Hi snowwonder, I really feel for you. I know what you're going through because I suffer from it too. I'm still overweight and still trying to lose it, but I think I have finally discovered the reason WHY I overeat. Understanding that is the key to changing your bad relationship with food.
After years of soul searching, I now know I overeat when I'm stressed, angry, or unhappy. Food relaxes me, makes it better, releases tension, takes the pain away .....etc, etc. But once the food is gone, the stresses of life are still there (of course!) and I feel even worse because I have to deal with the guilt of overeating and the subsequent weight gain.
For years when I was stressed, I would comfort myself by racing to the Supermarket on the way home from work to buy all my usual treats to enjoy that night. Crisps, peanuts, chocolate, haribo jellies, a big curry & naan bread and washed down with a half a bottle of wine or a few beers.

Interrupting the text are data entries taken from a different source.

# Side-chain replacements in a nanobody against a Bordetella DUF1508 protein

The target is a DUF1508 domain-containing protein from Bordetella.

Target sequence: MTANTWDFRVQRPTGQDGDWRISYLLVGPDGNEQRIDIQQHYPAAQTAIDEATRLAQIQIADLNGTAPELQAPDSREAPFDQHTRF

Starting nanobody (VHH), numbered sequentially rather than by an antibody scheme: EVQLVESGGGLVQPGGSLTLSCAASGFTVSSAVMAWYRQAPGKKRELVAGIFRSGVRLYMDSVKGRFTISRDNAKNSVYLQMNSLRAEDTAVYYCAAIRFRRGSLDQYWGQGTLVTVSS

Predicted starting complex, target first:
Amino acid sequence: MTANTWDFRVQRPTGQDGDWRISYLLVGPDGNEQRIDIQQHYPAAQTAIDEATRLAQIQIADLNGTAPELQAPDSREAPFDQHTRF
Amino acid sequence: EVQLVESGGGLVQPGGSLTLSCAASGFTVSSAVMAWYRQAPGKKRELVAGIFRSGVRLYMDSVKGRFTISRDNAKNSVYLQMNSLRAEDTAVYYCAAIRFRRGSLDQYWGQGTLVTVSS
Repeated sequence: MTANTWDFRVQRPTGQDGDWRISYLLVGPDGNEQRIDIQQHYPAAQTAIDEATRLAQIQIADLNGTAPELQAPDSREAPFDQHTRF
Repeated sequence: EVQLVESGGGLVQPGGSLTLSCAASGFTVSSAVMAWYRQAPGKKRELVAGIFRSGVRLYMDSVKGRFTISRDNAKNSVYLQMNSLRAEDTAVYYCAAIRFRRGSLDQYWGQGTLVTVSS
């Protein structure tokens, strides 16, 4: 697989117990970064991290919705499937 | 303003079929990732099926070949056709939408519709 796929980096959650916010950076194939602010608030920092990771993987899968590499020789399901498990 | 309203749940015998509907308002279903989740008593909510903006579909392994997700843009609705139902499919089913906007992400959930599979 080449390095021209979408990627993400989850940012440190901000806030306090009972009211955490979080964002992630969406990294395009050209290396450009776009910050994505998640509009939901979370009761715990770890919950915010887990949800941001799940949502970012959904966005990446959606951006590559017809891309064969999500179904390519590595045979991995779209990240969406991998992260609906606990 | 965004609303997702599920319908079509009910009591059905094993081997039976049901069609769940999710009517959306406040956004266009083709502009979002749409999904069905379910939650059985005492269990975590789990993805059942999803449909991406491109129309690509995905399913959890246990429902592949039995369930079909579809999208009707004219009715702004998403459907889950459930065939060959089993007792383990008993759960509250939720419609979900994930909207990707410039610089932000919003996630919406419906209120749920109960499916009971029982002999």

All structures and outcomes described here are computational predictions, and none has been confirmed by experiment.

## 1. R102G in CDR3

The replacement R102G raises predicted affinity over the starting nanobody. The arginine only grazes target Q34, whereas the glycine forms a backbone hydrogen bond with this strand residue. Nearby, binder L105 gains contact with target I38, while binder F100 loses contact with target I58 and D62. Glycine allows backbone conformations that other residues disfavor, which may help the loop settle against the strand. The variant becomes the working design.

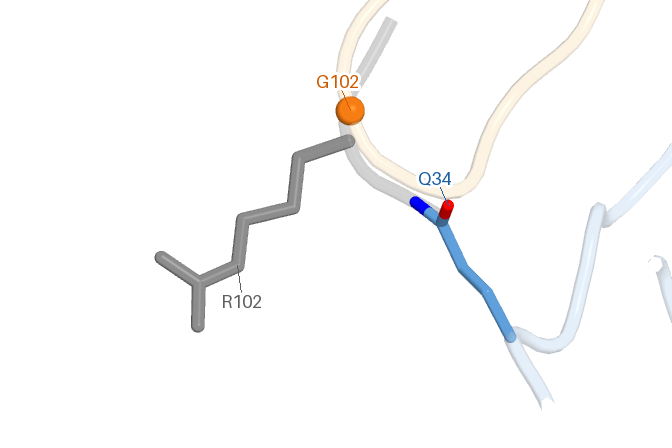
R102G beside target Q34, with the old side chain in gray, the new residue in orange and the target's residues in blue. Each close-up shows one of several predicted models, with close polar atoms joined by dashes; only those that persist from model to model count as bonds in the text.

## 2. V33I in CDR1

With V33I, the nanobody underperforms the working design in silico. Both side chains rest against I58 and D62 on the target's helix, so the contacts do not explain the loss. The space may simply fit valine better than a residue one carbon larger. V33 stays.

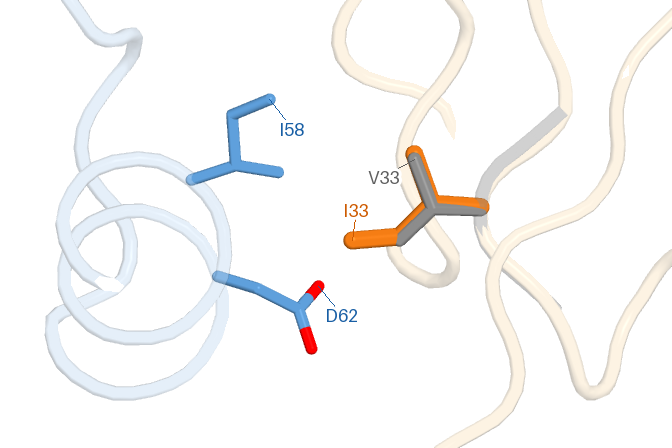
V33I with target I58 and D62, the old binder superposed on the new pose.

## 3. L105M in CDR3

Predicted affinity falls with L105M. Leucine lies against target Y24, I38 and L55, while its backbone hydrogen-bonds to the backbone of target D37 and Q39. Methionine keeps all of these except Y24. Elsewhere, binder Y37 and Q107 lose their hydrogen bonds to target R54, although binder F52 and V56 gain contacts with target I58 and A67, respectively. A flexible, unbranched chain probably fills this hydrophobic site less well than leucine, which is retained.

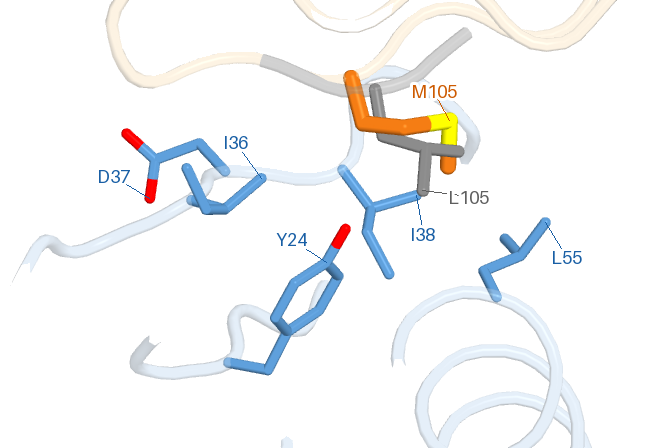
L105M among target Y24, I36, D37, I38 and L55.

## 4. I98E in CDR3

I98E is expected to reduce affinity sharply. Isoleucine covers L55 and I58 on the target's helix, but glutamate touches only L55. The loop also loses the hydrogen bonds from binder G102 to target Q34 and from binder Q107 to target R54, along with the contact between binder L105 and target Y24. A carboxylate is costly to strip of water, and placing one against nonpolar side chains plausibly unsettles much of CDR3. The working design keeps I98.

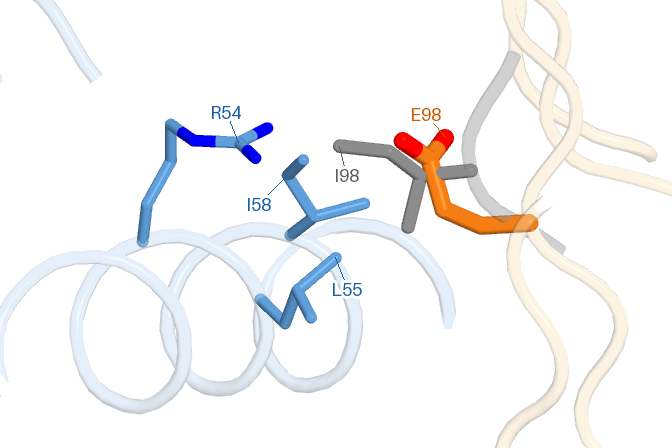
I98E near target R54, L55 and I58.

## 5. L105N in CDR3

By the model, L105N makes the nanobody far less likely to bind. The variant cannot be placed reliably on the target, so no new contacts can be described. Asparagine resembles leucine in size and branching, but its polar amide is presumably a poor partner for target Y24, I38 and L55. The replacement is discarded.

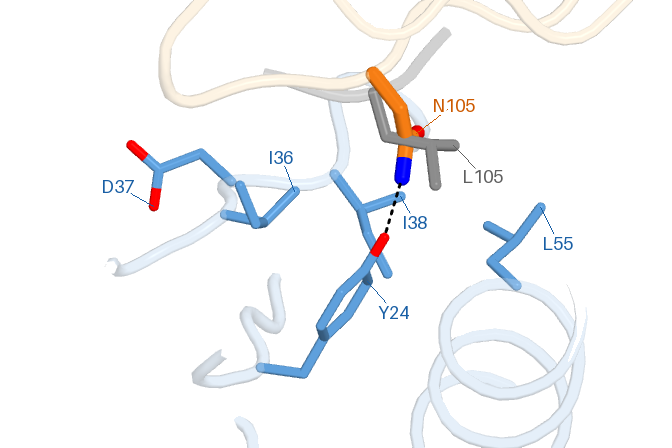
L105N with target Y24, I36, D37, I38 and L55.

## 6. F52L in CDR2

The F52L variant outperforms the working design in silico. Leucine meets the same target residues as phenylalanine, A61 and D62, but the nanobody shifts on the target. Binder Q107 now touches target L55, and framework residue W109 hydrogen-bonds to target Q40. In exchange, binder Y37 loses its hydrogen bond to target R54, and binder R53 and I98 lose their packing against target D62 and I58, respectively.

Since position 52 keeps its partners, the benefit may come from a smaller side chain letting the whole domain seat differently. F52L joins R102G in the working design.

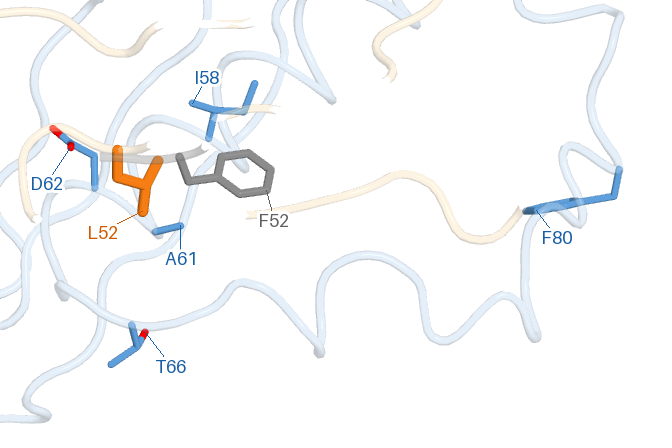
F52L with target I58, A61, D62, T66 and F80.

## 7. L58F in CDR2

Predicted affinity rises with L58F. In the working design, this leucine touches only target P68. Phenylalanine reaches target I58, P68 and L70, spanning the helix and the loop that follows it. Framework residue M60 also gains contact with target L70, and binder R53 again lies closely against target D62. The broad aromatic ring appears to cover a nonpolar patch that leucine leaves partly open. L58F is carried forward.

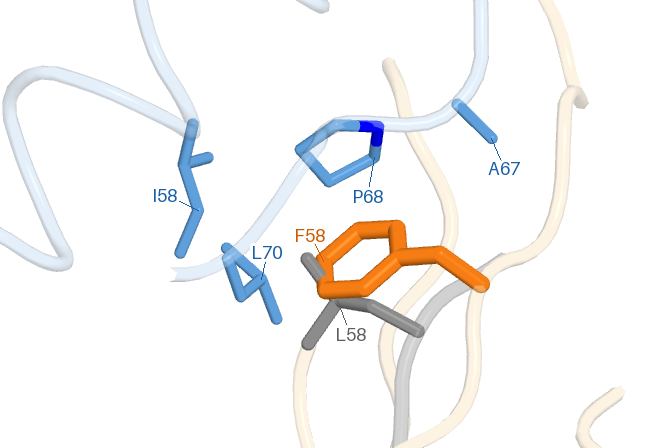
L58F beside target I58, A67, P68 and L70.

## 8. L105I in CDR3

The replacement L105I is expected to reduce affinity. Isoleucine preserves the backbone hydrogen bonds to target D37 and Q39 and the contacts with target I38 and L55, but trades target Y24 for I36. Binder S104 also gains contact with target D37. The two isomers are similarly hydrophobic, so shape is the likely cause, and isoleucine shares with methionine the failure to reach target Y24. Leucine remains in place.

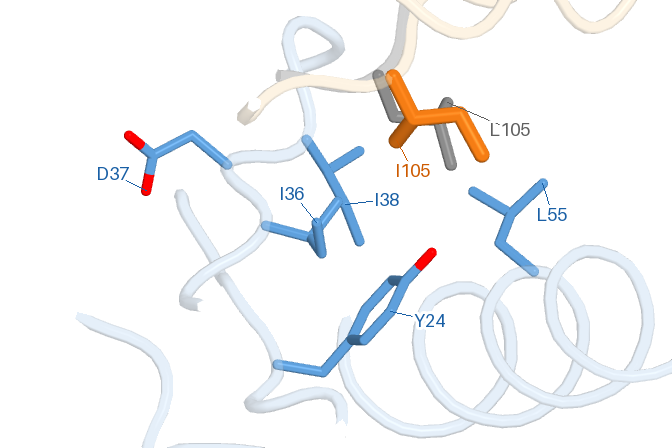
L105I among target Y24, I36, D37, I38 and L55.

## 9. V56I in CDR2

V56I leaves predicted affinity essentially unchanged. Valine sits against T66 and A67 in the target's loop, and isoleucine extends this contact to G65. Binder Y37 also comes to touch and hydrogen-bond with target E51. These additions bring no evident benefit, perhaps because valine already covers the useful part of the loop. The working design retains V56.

I know I can't do that anymore. I have to break the cycle. I have to stay in control of my eating otherwise my eating controls me. I still have 4 stone to lose (after having lost 4 stone). But its a slow slog. Most days are fine, but there are still plenty of days when I want to binge (I never purged, hence the weight gain).

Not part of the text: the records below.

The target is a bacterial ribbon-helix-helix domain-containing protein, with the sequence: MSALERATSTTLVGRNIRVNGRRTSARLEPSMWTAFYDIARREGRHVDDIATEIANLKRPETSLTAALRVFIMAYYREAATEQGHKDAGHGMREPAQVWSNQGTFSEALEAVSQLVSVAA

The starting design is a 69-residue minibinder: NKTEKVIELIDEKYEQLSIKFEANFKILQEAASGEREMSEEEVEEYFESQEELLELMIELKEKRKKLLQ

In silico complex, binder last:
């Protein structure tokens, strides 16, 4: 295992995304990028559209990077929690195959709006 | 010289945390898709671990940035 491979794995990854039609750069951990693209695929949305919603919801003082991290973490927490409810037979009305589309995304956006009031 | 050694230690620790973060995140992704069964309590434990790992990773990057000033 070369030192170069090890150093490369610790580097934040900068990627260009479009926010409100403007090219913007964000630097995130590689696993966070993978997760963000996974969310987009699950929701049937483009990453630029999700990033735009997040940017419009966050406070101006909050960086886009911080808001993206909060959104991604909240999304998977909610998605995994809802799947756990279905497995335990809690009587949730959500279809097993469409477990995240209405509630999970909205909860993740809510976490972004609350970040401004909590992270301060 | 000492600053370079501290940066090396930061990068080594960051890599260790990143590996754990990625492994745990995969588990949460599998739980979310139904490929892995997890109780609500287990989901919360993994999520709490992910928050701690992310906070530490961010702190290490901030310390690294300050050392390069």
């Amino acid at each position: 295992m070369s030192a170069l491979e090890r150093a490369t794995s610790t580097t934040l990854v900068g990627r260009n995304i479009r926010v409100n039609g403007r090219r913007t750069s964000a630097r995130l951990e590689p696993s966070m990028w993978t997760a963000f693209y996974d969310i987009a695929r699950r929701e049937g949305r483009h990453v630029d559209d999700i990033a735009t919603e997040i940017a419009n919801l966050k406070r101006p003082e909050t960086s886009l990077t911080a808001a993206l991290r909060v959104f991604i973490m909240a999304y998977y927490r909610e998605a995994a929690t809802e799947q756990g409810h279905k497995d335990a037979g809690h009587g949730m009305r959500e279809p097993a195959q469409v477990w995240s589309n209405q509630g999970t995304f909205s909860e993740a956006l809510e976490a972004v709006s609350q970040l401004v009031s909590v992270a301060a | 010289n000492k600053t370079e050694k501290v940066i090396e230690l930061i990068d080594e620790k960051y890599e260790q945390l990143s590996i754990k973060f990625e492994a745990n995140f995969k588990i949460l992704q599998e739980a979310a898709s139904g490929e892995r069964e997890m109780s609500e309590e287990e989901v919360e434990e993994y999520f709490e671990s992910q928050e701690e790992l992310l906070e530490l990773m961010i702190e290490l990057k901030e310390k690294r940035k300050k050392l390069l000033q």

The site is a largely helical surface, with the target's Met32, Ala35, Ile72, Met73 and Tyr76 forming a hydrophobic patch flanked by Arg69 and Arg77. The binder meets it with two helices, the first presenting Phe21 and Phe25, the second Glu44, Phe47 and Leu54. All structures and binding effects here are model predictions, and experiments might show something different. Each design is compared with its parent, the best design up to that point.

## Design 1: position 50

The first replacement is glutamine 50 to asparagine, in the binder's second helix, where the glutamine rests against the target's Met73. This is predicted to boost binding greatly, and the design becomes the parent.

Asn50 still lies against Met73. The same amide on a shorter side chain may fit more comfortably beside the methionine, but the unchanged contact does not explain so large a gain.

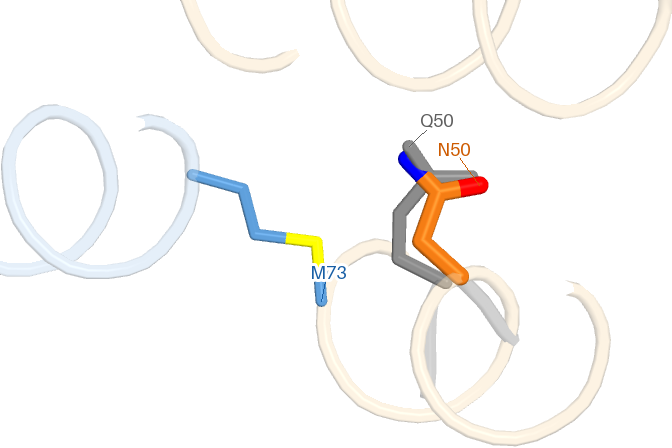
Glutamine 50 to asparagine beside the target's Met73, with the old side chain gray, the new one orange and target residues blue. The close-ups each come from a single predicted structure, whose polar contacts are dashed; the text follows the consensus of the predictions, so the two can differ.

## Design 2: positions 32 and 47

I also went to my GP in January to get treatment for depression (I knew I was mildly depressed for many years, but I was too ashamed/embarrassed to ask for treatment). I have been on anti-depressants since January, and I do feel a lot better. However, it hasn't stopped me wanting to reach for food, unfortunately. I agree that most doctors haven't got a clue when confronted with this problem (mine suggested a food combining diet!).
I also think of it as a bad habit. I try to find other ways of coping when I want to reach for food. I enjoy listening to music, so I tend to do that now instead of reaching for the biscuit jar.
I hope some of this has helped you. Try Googling compulsive eating, as there are a few good websites. Try to make this the turning point in your life. Best of luck.